Indirectement, les difficultés des départements vont se faire ressentir sur d’autres strates de collectivités locales plus petites. Avec leur situation financière de plus en plus contrainte, rares sont les départements à ne pas couper dans l’aide aux communes. « Ce sera une année blanche et cela va se ressentir fortement. Dans des projets communaux ou intercommunaux, quand il n’y a pas les 20 ou 30 % du département, le projet ne se fait pas », expose Nicolas Lacroix (Haute-Marne). Le contexte budgétaire très dégradé amène aussi des départements à retirer leur soutien à des associations ou à augmenter le tarif des cantines, ou à des chantiers d’insertion, pourtant nécessaires pour que les allocataires s’extraient du RSA. « Je vois que les choix sont en train de devenir des renoncements », observe inquiet le président de la Gironde Jean-Luc Gleyze.
Après la disparition du levier de la taxe foncière sur les propriétés bâties, remplacé par une fraction de TVA – dont les départements pointent l’absence de dynamisme – il faut trouver « un socle pérenne et évolutif des recettes » mais aussi des « financements pour tenir bon dans cette période », ajoute l’élu aquitain. Et de s’interroger : « La question de fond qui se pose, c’est veut-on asphyxier le financement des départements pour garantir leur suppression dans les strates administratives ? »
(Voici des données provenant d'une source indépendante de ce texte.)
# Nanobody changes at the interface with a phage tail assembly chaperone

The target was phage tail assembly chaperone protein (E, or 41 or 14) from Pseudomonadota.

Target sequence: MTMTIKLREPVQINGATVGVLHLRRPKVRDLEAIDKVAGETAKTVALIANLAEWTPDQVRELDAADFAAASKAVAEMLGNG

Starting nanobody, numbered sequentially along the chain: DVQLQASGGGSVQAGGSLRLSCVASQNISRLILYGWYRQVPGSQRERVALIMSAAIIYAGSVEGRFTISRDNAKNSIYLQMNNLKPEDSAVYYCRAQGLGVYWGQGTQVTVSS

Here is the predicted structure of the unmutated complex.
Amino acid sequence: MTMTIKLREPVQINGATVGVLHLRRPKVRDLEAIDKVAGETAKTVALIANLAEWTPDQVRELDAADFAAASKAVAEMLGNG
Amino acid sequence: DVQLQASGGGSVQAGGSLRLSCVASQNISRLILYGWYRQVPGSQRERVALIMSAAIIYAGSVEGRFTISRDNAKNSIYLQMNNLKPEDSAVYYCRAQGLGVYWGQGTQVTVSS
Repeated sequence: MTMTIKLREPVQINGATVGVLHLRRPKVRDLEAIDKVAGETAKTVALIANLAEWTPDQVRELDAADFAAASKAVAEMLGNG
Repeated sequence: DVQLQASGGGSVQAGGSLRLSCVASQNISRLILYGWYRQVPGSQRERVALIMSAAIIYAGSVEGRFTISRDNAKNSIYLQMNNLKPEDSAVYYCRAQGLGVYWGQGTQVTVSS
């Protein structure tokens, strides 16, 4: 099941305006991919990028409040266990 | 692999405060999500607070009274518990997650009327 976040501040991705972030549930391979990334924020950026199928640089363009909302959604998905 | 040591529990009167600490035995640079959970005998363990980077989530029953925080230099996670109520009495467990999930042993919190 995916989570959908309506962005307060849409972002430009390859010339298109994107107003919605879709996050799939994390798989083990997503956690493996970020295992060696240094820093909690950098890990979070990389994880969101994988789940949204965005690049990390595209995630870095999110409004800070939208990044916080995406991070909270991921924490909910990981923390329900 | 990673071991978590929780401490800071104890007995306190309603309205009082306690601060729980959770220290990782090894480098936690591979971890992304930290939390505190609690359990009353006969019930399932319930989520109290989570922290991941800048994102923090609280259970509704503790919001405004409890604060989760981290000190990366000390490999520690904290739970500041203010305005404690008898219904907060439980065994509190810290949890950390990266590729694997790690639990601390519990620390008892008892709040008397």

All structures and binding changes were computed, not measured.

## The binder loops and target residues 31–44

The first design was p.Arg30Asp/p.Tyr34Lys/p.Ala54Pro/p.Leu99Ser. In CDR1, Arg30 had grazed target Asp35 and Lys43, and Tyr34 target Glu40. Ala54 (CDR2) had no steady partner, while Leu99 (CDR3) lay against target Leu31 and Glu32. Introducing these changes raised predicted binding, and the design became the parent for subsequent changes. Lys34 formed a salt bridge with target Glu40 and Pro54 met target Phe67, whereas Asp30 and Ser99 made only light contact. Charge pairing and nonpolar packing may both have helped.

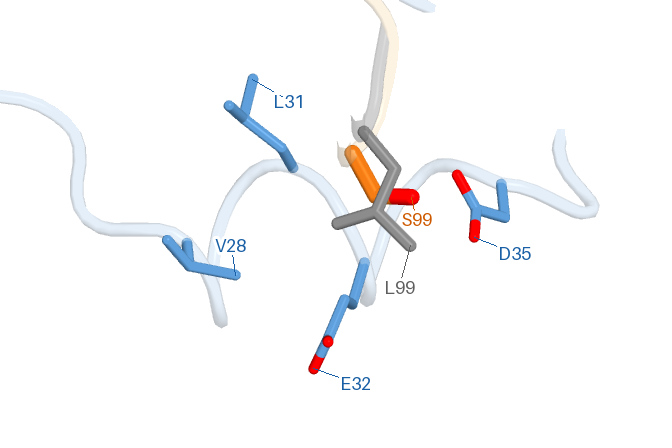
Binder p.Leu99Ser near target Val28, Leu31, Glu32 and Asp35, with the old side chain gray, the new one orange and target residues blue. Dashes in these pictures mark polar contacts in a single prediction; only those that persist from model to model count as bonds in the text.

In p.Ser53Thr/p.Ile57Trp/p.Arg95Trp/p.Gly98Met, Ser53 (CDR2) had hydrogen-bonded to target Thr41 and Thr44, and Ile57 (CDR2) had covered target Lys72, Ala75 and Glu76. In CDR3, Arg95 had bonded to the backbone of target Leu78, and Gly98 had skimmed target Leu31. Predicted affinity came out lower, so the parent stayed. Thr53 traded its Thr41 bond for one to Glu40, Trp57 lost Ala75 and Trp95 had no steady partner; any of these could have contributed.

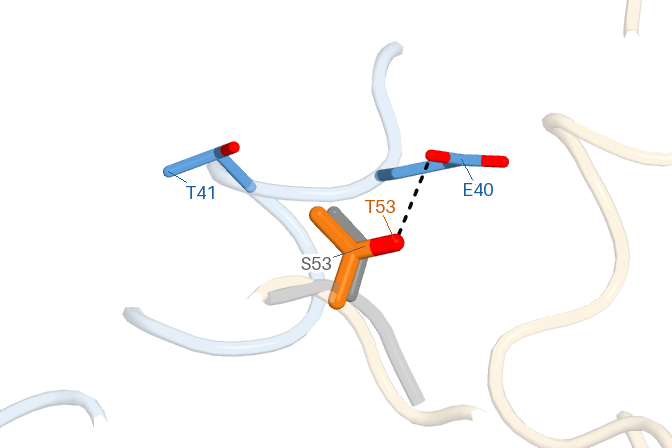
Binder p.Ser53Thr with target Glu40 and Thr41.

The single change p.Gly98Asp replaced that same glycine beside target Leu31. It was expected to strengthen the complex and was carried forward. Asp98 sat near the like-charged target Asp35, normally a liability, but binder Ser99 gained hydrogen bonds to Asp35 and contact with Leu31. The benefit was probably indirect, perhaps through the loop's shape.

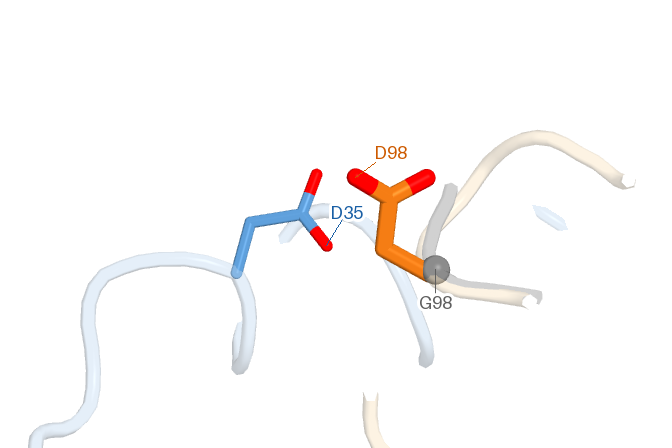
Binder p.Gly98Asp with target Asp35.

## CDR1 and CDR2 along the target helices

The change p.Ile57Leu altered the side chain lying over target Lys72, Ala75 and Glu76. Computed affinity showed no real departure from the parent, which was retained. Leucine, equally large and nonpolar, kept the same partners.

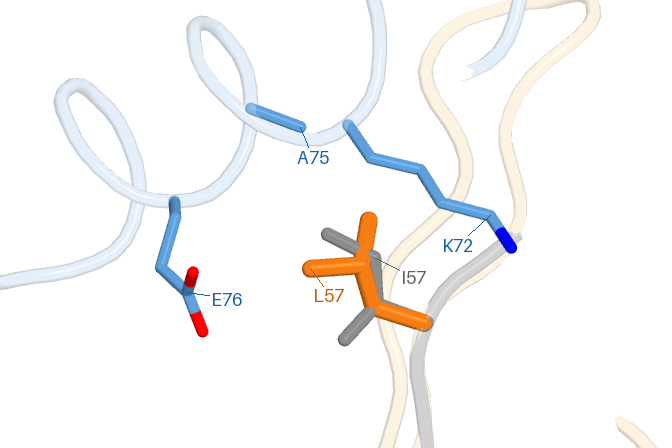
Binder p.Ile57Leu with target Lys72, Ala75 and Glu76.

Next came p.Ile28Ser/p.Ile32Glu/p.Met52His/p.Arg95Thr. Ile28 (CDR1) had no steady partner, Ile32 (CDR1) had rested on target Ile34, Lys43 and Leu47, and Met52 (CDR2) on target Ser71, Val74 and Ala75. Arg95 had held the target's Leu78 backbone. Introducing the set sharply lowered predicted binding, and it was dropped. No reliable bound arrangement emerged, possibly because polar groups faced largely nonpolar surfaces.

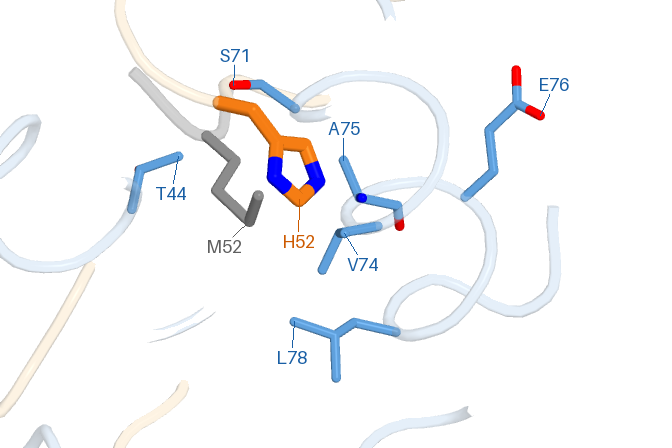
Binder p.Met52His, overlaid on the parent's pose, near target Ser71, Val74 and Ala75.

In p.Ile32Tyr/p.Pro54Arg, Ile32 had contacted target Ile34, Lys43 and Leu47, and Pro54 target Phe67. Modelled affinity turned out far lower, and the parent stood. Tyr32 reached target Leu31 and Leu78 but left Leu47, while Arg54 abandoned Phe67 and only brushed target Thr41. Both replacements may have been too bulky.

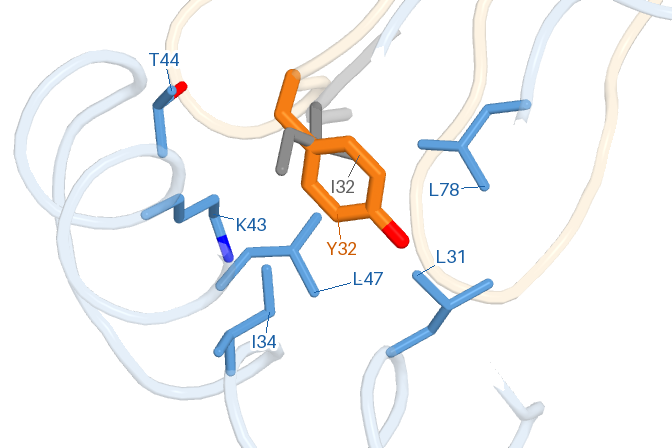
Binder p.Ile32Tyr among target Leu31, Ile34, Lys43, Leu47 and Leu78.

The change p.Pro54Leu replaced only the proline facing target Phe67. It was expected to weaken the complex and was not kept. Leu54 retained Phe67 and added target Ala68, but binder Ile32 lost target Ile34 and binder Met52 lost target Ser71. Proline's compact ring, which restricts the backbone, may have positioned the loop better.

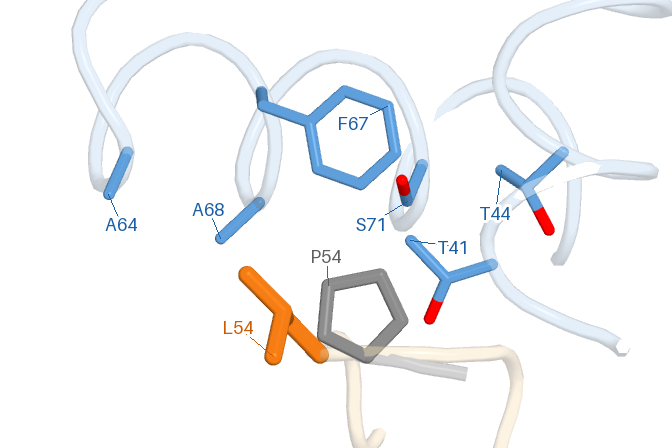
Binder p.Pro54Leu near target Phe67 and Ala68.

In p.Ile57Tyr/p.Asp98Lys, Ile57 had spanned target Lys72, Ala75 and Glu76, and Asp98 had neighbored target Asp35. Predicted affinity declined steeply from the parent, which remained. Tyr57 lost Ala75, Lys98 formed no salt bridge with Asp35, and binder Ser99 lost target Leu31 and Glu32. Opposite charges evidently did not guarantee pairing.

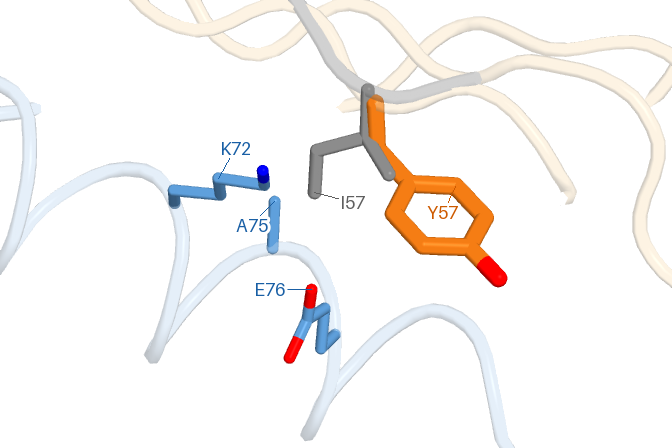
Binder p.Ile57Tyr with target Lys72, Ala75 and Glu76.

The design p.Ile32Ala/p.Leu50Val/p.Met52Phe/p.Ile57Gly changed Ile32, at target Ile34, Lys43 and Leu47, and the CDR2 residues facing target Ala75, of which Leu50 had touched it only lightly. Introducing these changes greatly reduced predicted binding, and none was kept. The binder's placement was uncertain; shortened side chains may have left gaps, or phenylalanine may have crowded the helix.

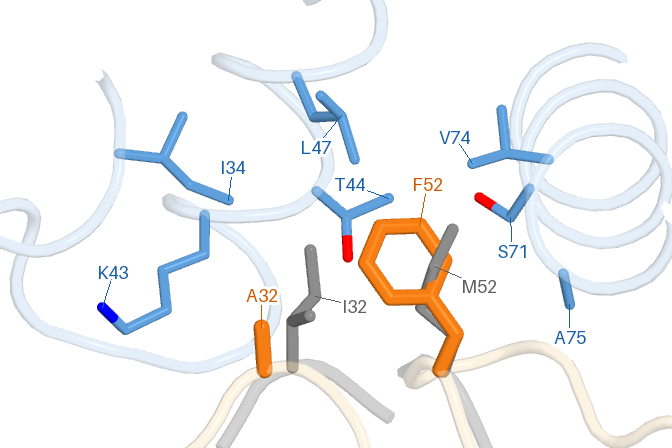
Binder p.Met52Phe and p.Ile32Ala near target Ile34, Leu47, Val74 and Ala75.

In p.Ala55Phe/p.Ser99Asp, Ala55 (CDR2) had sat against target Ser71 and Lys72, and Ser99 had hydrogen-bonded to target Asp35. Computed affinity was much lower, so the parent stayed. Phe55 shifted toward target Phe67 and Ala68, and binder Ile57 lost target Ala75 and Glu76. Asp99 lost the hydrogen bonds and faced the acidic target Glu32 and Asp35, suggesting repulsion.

Pour François Durovray, la nouvelle offensive des départements n’a rien d’une « mauvaise volonté ». « Soit il faut changer de cadre, soit dire que les dépenses que l’on assume ne sont plus obligatoires », prévient-il. La conférence des territoires, qui réunira le gouvernement et les collectivités locales le 6 mai prochain s’annonce difficile avec les représentants des départements. « Au moins discutons pour une réparation à 50-50 du financement », demande Nicolas Lacroix.